Records drawn from a dataset
=== Section Start ===

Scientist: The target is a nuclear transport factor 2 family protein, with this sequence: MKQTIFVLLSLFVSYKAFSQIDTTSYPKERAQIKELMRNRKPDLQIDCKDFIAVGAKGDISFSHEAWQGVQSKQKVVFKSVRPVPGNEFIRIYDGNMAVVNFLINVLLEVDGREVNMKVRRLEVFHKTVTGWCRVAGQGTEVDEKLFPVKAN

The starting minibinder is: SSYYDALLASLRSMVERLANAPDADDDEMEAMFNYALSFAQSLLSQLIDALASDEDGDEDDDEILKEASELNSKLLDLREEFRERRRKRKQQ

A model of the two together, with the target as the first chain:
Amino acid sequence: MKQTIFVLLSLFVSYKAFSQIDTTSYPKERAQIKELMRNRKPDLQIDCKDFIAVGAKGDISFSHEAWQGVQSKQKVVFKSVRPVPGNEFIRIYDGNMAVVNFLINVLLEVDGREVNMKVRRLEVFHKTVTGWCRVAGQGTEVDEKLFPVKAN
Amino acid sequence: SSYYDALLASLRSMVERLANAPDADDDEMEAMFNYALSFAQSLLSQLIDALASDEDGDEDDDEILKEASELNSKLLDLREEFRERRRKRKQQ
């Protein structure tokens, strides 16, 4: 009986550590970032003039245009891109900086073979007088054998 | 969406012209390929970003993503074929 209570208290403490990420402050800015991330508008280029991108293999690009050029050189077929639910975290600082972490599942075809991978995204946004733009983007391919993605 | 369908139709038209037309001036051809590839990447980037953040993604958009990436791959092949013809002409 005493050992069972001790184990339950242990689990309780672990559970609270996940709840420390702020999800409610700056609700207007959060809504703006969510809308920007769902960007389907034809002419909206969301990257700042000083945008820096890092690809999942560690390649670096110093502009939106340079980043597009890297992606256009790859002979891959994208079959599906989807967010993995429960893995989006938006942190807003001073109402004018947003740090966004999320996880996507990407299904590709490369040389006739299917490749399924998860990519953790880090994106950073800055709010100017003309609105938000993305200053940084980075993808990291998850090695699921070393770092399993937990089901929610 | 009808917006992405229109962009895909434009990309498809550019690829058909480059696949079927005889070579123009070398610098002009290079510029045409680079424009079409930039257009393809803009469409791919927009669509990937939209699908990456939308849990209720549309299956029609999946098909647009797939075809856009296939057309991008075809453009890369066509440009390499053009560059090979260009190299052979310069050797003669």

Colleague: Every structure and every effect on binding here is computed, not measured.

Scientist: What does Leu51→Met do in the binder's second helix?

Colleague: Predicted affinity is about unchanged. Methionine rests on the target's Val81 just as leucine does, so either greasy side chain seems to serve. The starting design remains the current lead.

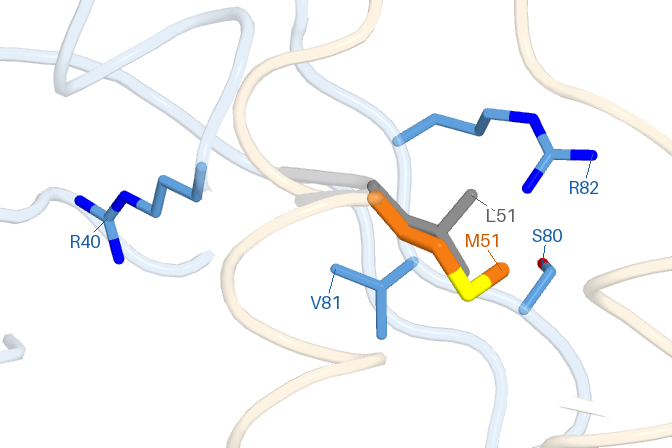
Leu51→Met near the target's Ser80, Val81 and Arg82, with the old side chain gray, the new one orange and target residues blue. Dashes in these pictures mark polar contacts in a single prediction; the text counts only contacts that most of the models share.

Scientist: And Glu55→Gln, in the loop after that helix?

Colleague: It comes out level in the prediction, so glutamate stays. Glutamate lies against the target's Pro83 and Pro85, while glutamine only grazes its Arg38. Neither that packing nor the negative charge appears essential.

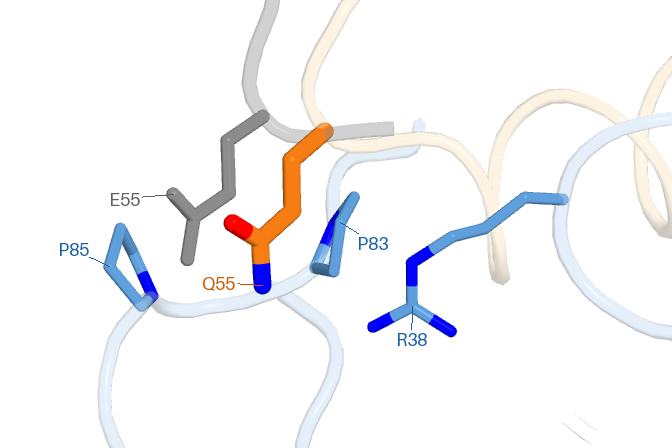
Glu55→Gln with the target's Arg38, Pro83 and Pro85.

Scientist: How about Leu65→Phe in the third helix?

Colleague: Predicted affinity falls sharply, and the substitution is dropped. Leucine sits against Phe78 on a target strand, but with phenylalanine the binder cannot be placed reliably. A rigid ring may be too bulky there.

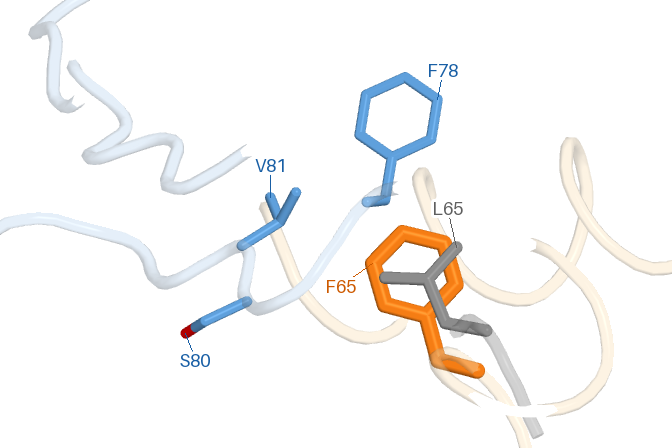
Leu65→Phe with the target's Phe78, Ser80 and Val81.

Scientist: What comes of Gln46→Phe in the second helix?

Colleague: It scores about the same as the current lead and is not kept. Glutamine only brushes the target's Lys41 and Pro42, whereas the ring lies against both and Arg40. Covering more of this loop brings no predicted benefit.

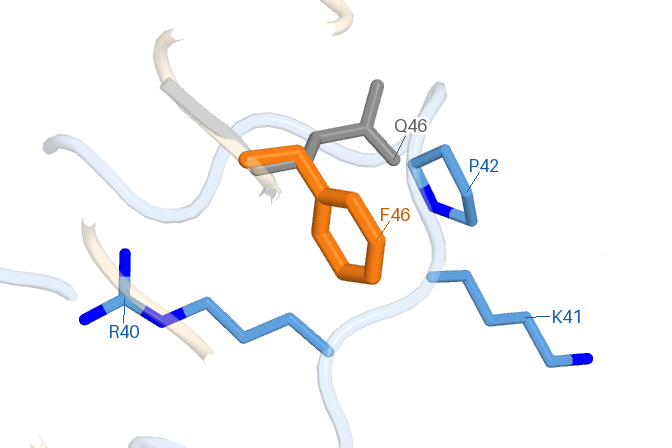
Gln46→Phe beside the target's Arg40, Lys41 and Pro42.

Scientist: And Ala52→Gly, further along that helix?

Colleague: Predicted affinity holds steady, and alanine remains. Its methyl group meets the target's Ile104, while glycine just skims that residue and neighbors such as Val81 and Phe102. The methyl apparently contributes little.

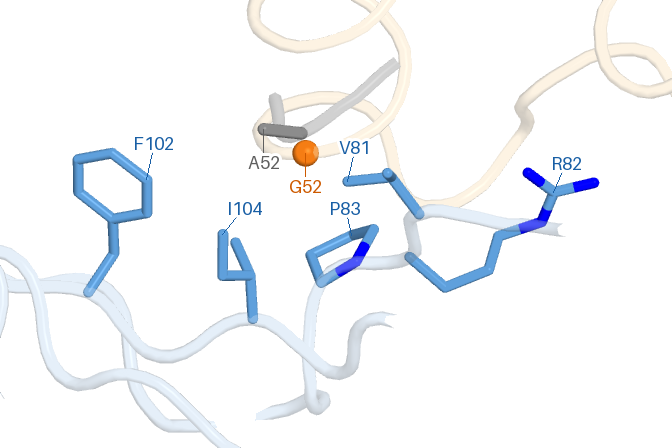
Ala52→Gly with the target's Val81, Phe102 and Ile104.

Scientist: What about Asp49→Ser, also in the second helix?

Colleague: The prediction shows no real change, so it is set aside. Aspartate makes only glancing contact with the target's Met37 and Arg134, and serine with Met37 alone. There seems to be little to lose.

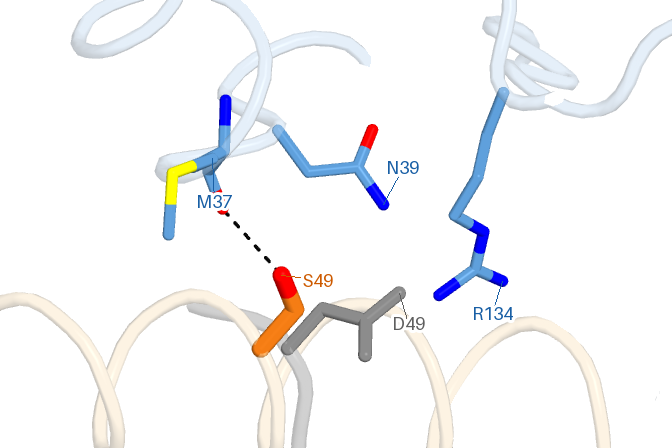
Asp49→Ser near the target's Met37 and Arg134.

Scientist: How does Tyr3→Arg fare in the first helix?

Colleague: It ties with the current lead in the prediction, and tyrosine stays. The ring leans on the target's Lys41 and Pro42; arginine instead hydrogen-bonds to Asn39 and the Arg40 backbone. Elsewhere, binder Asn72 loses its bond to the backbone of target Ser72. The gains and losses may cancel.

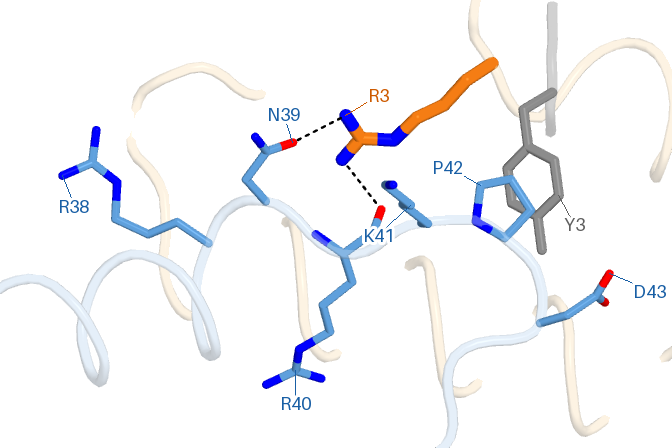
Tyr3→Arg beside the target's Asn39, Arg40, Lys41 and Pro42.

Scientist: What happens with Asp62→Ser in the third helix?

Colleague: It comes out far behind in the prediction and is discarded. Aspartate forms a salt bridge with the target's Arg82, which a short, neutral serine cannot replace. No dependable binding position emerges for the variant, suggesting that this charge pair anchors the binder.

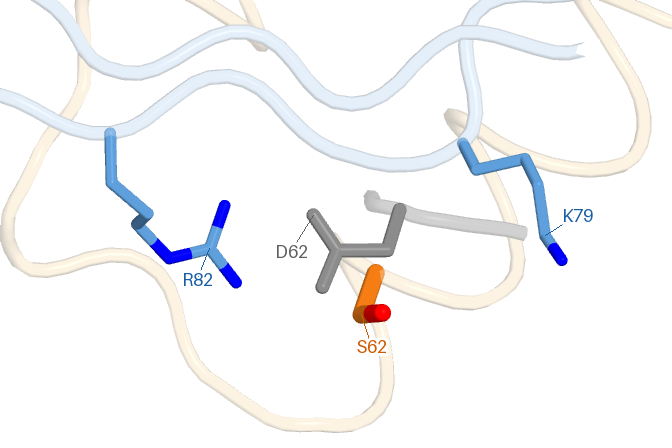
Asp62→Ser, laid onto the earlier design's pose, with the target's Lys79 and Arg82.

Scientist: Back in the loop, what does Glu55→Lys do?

=== Section End ===

Without including any picture, print all of the entries above exactly.

:: Result of this exercise ::
Scientist: The target is a nuclear transport factor 2 family protein, with this sequence: MKQTIFVLLSLFVSYKAFSQIDTTSYPKERAQIKELMRNRKPDLQIDCKDFIAVGAKGDISFSHEAWQGVQSKQKVVFKSVRPVPGNEFIRIYDGNMAVVNFLINVLLEVDGREVNMKVRRLEVFHKTVTGWCRVAGQGTEVDEKLFPVKAN

The starting minibinder is: SSYYDALLASLRSMVERLANAPDADDDEMEAMFNYALSFAQSLLSQLIDALASDEDGDEDDDEILKEASELNSKLLDLREEFRERRRKRKQQ

A model of the two together, with the target as the first chain:
Amino acid sequence: MKQTIFVLLSLFVSYKAFSQIDTTSYPKERAQIKELMRNRKPDLQIDCKDFIAVGAKGDISFSHEAWQGVQSKQKVVFKSVRPVPGNEFIRIYDGNMAVVNFLINVLLEVDGREVNMKVRRLEVFHKTVTGWCRVAGQGTEVDEKLFPVKAN
Amino acid sequence: SSYYDALLASLRSMVERLANAPDADDDEMEAMFNYALSFAQSLLSQLIDALASDEDGDEDDDEILKEASELNSKLLDLREEFRERRRKRKQQ
């Protein structure tokens, strides 16, 4: 009986550590970032003039245009891109900086073979007088054998 | 969406012209390929970003993503074929 209570208290403490990420402050800015991330508008280029991108293999690009050029050189077929639910975290600082972490599942075809991978995204946004733009983007391919993605 | 369908139709038209037309001036051809590839990447980037953040993604958009990436791959092949013809002409 005493050992069972001790184990339950242990689990309780672990559970609270996940709840420390702020999800409610700056609700207007959060809504703006969510809308920007769902960007389907034809002419909206969301990257700042000083945008820096890092690809999942560690390649670096110093502009939106340079980043597009890297992606256009790859002979891959994208079959599906989807967010993995429960893995989006938006942190807003001073109402004018947003740090966004999320996880996507990407299904590709490369040389006739299917490749399924998860990519953790880090994106950073800055709010100017003309609105938000993305200053940084980075993808990291998850090695699921070393770092399993937990089901929610 | 009808917006992405229109962009895909434009990309498809550019690829058909480059696949079927005889070579123009070398610098002009290079510029045409680079424009079409930039257009393809803009469409791919927009669509990937939209699908990456939308849990209720549309299956029609999946098909647009797939075809856009296939057309991008075809453009890369066509440009390499053009560059090979260009190299052979310069050797003669």

Colleague: Every structure and every effect on binding here is computed, not measured.

Scientist: What does Leu51→Met do in the binder's second helix?

Colleague: Predicted affinity is about unchanged. Methionine rests on the target's Val81 just as leucine does, so either greasy side chain seems to serve. The starting design remains the current lead.

Leu51→Met near the target's Ser80, Val81 and Arg82, with the old side chain gray, the new one orange and target residues blue. Dashes in these pictures mark polar contacts in a single prediction; the text counts only contacts that most of the models share.

Scientist: And Glu55→Gln, in the loop after that helix?

Colleague: It comes out level in the prediction, so glutamate stays. Glutamate lies against the target's Pro83 and Pro85, while glutamine only grazes its Arg38. Neither that packing nor the negative charge appears essential.

Glu55→Gln with the target's Arg38, Pro83 and Pro85.

Scientist: How about Leu65→Phe in the third helix?

Colleague: Predicted affinity falls sharply, and the substitution is dropped. Leucine sits against Phe78 on a target strand, but with phenylalanine the binder cannot be placed reliably. A rigid ring may be too bulky there.

Leu65→Phe with the target's Phe78, Ser80 and Val81.

Scientist: What comes of Gln46→Phe in the second helix?

Colleague: It scores about the same as the current lead and is not kept. Glutamine only brushes the target's Lys41 and Pro42, whereas the ring lies against both and Arg40. Covering more of this loop brings no predicted benefit.

Gln46→Phe beside the target's Arg40, Lys41 and Pro42.

Scientist: And Ala52→Gly, further along that helix?

Colleague: Predicted affinity holds steady, and alanine remains. Its methyl group meets the target's Ile104, while glycine just skims that residue and neighbors such as Val81 and Phe102. The methyl apparently contributes little.

Ala52→Gly with the target's Val81, Phe102 and Ile104.

Scientist: What about Asp49→Ser, also in the second helix?

Colleague: The prediction shows no real change, so it is set aside. Aspartate makes only glancing contact with the target's Met37 and Arg134, and serine with Met37 alone. There seems to be little to lose.

Asp49→Ser near the target's Met37 and Arg134.

Scientist: How does Tyr3→Arg fare in the first helix?

Colleague: It ties with the current lead in the prediction, and tyrosine stays. The ring leans on the target's Lys41 and Pro42; arginine instead hydrogen-bonds to Asn39 and the Arg40 backbone. Elsewhere, binder Asn72 loses its bond to the backbone of target Ser72. The gains and losses may cancel.

Tyr3→Arg beside the target's Asn39, Arg40, Lys41 and Pro42.

Scientist: What happens with Asp62→Ser in the third helix?

Colleague: It comes out far behind in the prediction and is discarded. Aspartate forms a salt bridge with the target's Arg82, which a short, neutral serine cannot replace. No dependable binding position emerges for the variant, suggesting that this charge pair anchors the binder.

Asp62→Ser, laid onto the earlier design's pose, with the target's Lys79 and Arg82.

Scientist: Back in the loop, what does Glu55→Lys do?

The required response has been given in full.